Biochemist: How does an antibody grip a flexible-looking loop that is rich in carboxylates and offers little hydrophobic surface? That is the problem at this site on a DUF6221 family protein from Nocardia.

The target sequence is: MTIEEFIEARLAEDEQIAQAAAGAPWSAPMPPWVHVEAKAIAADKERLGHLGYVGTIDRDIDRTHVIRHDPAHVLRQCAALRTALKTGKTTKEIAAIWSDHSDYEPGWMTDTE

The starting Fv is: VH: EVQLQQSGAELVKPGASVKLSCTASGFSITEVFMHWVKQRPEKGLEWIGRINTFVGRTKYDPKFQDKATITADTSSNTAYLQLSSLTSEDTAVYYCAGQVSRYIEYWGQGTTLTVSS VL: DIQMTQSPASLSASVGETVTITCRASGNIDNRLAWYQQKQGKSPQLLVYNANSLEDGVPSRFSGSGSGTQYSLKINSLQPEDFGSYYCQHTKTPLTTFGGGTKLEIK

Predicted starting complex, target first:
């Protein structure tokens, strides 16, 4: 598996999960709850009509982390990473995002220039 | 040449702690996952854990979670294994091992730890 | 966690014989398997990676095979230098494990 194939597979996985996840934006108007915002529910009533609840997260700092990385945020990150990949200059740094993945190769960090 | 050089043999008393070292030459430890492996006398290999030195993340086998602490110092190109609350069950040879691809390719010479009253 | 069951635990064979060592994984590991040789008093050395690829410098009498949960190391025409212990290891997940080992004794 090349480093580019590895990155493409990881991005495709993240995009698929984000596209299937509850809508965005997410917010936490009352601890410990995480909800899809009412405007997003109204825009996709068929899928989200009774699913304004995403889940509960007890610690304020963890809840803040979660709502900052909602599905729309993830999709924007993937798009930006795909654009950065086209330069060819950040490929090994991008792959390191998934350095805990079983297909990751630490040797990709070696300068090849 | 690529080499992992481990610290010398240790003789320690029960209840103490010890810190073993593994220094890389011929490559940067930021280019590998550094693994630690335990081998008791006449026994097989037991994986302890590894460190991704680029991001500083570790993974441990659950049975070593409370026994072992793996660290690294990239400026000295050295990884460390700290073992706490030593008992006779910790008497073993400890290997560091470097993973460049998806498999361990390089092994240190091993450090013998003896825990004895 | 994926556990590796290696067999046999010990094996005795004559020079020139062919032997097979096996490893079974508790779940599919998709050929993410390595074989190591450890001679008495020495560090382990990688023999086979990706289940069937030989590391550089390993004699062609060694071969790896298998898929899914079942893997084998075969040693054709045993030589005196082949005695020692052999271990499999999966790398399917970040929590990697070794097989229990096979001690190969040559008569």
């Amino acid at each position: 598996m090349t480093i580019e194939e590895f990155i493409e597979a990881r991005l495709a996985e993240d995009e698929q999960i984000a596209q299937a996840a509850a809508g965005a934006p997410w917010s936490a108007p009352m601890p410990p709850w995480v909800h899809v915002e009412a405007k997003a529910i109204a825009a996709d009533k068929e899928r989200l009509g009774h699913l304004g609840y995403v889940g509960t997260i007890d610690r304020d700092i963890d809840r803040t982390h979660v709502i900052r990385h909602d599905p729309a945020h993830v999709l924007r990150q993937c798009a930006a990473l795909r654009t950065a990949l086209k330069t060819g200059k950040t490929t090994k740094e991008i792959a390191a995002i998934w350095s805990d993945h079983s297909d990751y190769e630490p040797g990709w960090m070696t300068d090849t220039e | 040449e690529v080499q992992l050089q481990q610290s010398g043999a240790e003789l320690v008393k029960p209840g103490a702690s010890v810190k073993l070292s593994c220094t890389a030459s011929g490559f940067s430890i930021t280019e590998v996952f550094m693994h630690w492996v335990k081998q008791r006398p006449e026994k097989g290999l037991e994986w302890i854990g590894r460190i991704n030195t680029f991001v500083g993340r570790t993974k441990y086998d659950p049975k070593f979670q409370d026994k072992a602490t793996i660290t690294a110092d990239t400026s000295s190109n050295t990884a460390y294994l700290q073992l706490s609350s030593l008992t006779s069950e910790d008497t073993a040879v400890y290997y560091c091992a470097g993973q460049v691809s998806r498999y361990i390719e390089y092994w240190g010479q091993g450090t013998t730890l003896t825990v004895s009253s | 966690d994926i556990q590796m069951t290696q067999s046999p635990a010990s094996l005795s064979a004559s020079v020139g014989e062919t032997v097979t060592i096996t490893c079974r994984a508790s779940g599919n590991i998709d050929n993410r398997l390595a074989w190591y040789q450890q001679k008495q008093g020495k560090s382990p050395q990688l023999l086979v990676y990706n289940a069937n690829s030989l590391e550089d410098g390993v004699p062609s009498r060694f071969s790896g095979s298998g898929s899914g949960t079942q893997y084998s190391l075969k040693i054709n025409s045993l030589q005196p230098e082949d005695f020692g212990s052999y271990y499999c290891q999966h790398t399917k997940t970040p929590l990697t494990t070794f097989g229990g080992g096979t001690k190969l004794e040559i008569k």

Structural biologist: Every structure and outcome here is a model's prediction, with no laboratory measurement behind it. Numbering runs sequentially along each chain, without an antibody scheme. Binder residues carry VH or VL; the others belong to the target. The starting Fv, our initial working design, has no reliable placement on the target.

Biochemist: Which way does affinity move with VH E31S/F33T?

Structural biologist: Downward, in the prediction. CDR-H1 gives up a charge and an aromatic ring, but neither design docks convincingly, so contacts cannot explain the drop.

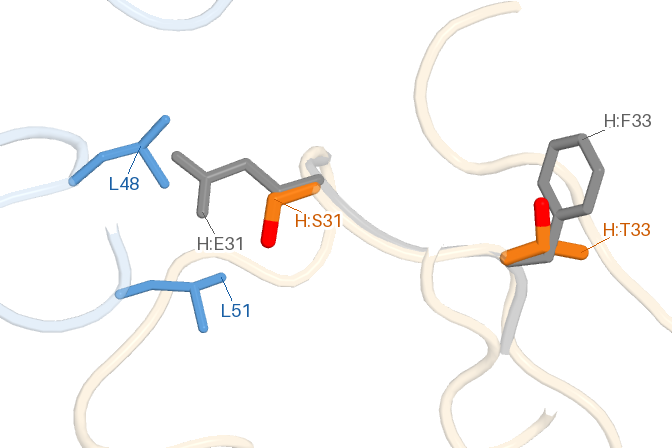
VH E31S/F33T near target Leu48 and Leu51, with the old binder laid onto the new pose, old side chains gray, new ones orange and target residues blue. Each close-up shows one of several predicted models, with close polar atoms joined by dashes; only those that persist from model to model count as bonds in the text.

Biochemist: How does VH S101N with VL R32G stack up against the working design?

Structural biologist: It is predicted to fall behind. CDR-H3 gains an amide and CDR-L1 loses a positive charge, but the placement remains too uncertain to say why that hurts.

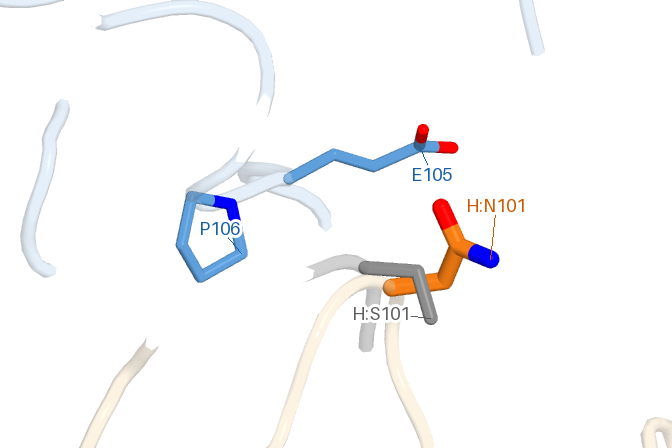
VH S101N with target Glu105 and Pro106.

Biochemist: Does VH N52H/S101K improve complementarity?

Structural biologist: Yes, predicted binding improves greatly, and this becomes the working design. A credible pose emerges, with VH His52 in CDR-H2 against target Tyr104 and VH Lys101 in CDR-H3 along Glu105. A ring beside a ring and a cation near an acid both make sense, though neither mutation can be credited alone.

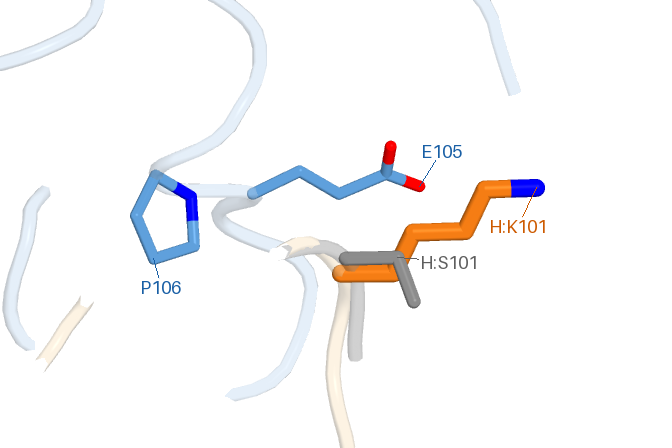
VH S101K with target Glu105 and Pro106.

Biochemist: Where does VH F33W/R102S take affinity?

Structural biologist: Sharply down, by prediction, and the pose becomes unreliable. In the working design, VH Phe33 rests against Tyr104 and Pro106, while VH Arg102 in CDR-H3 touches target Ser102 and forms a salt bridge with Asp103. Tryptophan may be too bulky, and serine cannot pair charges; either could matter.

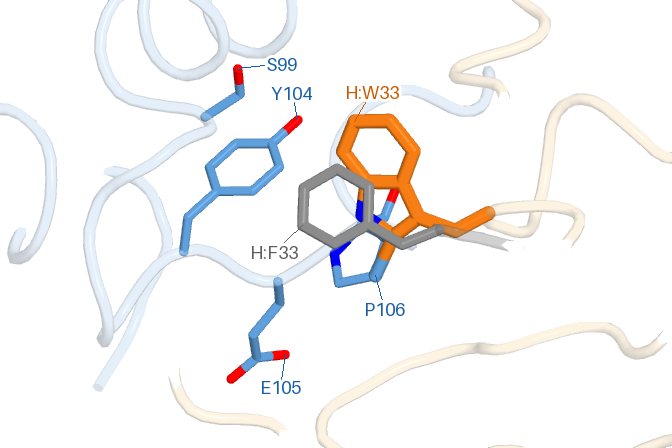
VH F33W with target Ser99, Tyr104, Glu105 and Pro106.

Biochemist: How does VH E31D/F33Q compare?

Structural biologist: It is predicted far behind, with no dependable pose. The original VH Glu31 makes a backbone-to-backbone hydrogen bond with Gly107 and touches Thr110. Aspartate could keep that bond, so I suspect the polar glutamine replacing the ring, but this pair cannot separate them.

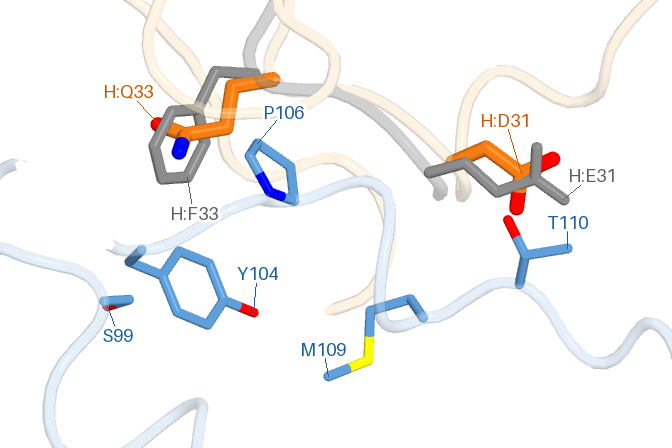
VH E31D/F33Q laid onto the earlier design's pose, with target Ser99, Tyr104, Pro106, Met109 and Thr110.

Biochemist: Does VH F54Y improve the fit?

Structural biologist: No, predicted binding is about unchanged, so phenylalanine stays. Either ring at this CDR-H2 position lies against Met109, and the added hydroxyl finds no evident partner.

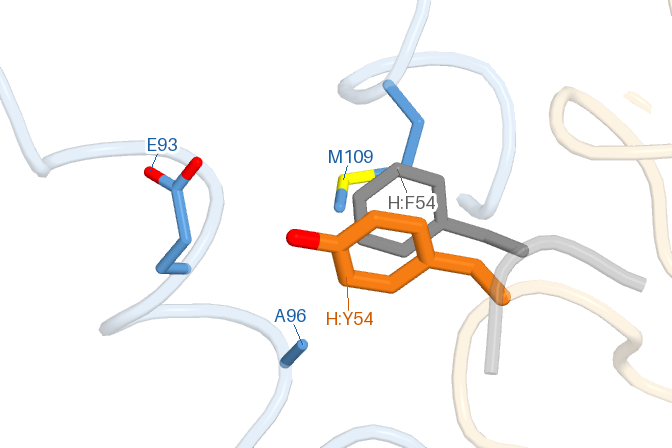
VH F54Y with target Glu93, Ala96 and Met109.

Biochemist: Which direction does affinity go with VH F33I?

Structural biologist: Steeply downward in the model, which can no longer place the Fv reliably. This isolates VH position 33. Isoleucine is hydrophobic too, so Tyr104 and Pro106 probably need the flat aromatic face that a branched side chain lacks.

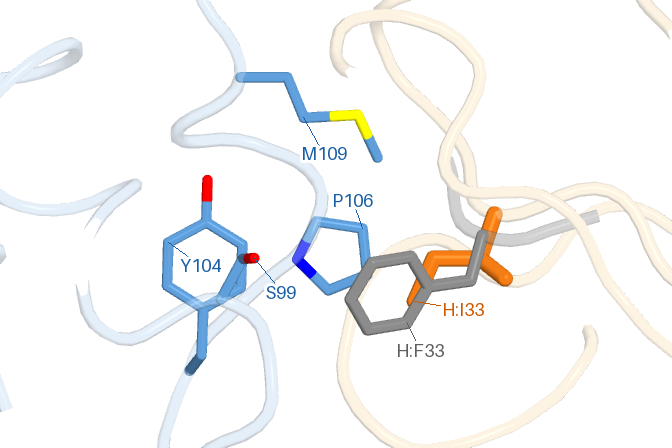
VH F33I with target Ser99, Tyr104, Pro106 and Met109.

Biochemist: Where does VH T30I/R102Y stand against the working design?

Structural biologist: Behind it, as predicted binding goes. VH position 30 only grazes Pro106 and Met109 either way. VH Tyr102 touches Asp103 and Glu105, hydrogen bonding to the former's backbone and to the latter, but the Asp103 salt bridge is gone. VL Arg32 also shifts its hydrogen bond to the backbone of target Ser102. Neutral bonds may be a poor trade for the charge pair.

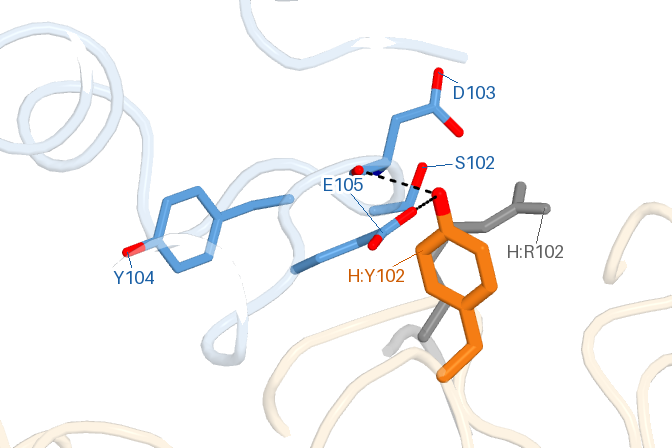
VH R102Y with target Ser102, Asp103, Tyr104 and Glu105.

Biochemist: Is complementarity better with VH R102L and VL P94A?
__________
**WHAT YOU NEED TO DO**
The lines above from the line with "Structural biologist: No, predicted" through the line with "Biochemist: Which direction" are to be given again word for word, with no pictures among them.

**EXPECTED ANSWER**
Structural biologist: No, predicted binding is about unchanged, so phenylalanine stays. Either ring at this CDR-H2 position lies against Met109, and the added hydroxyl finds no evident partner.

VH F54Y with target Glu93, Ala96 and Met109.

Biochemist: Which direction does affinity go with VH F33I?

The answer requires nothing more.